Writing About Poetry
Various ways to go about it
1. Your first paragraph should spell out your overall understanding of the poem. Then go on to discuss how particular details/features fit into your general interpretation.
2. It’s often best to begin with speech situation and tone (who is speaking and what is being talked about), and/or to identify the poem’s genre and how it employs or breaks with generic conventions (If it’s a poem about romantic love, what details are suprising?}
3. The order in which the poem is written is usually significant - it may involve a dramatic unfolding of meaning or experience. Your analysis can follow this order, but it’s often helpful to move backwards and forwards through the poem.
4. Remember that you are writing for a reader - your essay needs to make sense to that reader and to convince him/her that your interpretation is a valid one (by quoting evidence).
5. Don’t rely too much on summary or paraphrase: quote from the poem and analyse what you have quoted in order to show how it contributes to your overall interpretation/argument.
6. Trust what the poem says: don’t assume, without good evidence, that the poem must mean something other than what it says. Avoid importing your own fantasies into the poem.
7. If something in a poem can be understood literally, then take account of that literal meaning and only then consider whether it can also be understood as metaphorical or symbolic.
8. Focus on interesting metaphors, allusions etc; try to show how they contribute to meaning, tone, effect.

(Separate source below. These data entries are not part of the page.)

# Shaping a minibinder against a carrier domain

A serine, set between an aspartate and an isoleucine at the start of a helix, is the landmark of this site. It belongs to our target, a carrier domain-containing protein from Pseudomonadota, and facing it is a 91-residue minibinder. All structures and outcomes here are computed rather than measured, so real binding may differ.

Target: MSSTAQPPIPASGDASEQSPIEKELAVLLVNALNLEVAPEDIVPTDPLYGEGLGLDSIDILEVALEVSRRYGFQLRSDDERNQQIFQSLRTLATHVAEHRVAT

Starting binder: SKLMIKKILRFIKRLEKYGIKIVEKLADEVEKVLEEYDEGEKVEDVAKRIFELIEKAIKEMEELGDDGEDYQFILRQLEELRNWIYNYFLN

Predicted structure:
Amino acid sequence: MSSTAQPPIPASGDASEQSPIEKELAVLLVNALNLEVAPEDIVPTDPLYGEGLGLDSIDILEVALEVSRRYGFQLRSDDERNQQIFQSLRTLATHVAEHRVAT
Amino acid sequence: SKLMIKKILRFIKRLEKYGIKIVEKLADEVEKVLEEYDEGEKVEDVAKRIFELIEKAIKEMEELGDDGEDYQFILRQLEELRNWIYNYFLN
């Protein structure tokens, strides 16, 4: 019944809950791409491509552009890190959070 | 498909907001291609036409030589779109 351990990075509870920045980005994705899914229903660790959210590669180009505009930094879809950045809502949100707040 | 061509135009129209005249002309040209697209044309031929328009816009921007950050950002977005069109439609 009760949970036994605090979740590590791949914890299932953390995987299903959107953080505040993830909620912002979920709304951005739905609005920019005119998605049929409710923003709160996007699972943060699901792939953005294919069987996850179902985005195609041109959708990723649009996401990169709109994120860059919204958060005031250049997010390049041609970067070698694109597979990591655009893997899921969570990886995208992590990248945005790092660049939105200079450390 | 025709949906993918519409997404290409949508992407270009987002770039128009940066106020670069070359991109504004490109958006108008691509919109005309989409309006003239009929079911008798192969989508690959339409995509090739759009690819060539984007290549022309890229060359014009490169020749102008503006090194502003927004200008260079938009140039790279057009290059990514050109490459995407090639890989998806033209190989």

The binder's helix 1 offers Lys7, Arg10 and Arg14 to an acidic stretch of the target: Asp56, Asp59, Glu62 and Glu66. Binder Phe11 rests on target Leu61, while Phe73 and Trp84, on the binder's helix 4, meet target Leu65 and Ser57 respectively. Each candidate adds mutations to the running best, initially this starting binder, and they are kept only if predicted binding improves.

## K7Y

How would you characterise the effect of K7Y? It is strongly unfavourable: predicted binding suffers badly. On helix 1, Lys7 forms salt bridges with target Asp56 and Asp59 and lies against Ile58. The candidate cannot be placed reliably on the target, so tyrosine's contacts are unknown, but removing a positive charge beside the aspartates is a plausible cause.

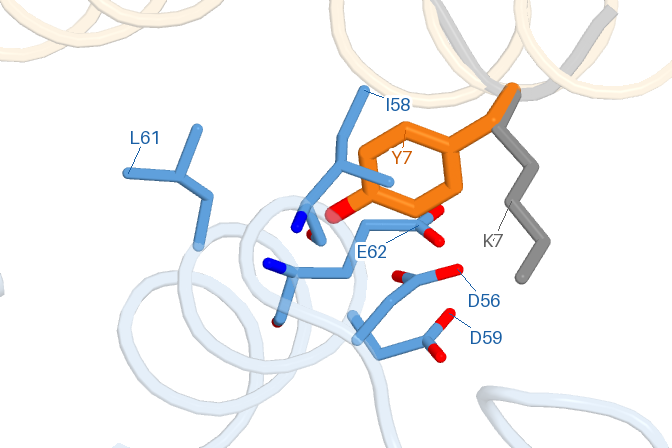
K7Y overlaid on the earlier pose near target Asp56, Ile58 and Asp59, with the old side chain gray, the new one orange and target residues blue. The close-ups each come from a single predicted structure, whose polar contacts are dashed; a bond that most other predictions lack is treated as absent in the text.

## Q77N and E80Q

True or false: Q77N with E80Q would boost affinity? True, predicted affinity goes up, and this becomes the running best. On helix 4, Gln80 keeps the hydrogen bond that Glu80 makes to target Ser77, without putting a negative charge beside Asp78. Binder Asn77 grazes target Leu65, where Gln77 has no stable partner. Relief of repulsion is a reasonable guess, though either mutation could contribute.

9. There is little point merely stating that a poem uses particular formal features/devices of sound (eg, alliteration, blank verse): try to show how that feature/device contributes to meaning or effect in this particular poem. If you can’t see any connection between form and meaning then don’t try to force or invent a connection.
10. Phrases like ‘When I first read this poem, I thought’ and ‘on my second reading, however...’ are of little interest unless they reveal some feature of the poem itself (eg, ambiguity).
11 Don’t waste time on generalisations about poetry or information about poet or celebrations of the poem.